• **How to complete this task**
Everything in the listing below from the line containing "## Variant 1" through the line containing "H:E54L + H:F109I" must be repeated exactly; the remaining lines are not wanted.

• **Provided information**
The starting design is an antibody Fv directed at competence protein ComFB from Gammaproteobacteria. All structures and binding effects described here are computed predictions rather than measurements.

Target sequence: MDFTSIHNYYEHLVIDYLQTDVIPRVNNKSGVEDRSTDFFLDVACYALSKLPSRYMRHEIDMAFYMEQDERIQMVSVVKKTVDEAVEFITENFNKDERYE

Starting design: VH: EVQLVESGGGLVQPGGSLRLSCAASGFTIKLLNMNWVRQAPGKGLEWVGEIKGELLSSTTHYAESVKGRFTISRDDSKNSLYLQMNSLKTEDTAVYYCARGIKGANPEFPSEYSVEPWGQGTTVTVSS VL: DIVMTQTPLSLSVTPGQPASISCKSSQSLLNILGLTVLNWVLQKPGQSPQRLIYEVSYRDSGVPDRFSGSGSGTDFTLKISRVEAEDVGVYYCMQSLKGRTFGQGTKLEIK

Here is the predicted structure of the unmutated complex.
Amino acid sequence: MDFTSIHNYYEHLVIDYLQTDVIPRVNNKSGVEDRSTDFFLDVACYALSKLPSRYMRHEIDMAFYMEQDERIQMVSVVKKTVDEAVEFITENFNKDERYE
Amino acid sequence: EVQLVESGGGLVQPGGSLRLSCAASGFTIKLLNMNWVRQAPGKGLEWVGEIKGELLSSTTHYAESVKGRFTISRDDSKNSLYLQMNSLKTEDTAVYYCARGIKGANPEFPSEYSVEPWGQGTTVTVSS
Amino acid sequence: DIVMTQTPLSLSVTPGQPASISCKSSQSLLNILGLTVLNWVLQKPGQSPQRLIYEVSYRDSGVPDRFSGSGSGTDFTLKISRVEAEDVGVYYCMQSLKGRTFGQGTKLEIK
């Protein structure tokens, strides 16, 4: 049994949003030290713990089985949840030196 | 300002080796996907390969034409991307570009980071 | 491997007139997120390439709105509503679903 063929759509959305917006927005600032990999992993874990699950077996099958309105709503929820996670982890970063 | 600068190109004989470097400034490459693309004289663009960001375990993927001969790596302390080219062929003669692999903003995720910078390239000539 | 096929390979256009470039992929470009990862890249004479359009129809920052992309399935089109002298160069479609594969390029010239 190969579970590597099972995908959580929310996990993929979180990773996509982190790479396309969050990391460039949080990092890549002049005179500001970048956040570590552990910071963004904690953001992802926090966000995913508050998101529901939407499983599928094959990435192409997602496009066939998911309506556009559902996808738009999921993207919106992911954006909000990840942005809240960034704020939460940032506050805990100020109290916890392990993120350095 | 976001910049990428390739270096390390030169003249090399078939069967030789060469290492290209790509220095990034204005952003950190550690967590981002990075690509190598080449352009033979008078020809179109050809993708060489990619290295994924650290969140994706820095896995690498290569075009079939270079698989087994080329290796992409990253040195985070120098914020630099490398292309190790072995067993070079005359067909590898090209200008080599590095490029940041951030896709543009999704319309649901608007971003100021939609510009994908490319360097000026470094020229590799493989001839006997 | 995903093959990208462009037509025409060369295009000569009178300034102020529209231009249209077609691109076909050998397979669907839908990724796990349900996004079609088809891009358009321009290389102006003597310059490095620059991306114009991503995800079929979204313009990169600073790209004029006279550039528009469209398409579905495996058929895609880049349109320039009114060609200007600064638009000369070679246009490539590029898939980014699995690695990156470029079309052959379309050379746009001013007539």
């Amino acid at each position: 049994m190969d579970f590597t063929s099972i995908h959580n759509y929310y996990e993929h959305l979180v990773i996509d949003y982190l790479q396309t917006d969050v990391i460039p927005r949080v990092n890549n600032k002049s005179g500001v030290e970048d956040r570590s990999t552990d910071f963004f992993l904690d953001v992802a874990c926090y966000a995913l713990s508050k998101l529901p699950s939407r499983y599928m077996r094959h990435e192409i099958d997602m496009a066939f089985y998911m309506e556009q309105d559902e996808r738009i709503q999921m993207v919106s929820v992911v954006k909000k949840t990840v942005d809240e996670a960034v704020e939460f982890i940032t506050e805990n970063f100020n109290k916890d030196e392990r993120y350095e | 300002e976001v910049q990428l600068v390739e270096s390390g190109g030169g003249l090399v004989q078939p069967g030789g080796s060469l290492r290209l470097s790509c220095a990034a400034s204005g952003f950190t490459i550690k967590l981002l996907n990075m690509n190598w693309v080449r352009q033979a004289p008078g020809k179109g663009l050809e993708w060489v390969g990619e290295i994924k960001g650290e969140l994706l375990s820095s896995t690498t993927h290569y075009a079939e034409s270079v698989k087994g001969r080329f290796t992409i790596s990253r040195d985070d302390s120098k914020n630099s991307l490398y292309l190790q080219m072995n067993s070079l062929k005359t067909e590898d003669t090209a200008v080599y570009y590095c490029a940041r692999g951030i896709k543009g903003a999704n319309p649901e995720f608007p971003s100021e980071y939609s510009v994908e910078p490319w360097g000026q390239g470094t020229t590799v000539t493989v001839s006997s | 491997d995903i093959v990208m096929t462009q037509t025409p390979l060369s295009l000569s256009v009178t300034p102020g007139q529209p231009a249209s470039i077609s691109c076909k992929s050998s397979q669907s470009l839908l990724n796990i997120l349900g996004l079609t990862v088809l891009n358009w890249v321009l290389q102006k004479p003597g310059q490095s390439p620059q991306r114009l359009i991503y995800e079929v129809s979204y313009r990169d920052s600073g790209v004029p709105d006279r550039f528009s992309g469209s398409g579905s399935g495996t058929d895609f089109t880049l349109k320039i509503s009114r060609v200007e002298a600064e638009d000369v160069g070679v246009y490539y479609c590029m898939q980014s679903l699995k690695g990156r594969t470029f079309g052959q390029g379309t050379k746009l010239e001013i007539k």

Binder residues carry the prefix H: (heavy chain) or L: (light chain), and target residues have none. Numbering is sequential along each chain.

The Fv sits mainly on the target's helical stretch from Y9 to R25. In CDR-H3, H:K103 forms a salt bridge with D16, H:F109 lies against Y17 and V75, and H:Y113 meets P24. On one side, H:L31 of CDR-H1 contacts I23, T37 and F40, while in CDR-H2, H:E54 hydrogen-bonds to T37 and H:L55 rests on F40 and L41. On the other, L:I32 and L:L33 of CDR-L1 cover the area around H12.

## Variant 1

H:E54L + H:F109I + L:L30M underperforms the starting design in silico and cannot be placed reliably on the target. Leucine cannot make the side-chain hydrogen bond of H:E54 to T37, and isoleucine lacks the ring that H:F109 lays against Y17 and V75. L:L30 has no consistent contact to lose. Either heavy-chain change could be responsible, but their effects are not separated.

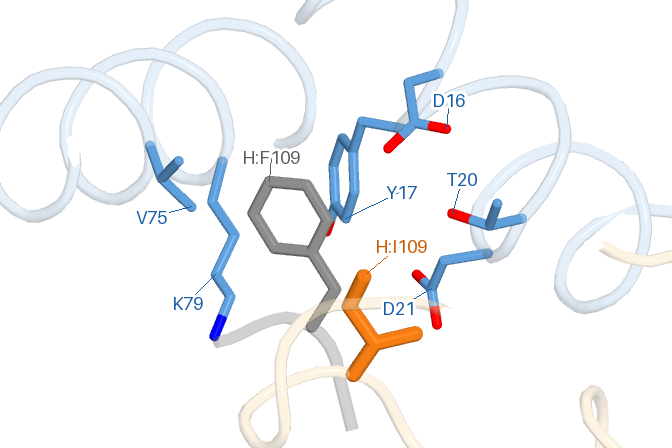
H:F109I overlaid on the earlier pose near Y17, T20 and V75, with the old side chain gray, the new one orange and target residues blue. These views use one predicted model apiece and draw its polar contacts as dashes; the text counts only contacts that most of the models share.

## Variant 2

• **Answer**
## Variant 1

H:E54L + H:F109I + L:L30M underperforms the starting design in silico and cannot be placed reliably on the target. Leucine cannot make the side-chain hydrogen bond of H:E54 to T37, and isoleucine lacks the ring that H:F109 lays against Y17 and V75. L:L30 has no consistent contact to lose. Either heavy-chain change could be responsible, but their effects are not separated.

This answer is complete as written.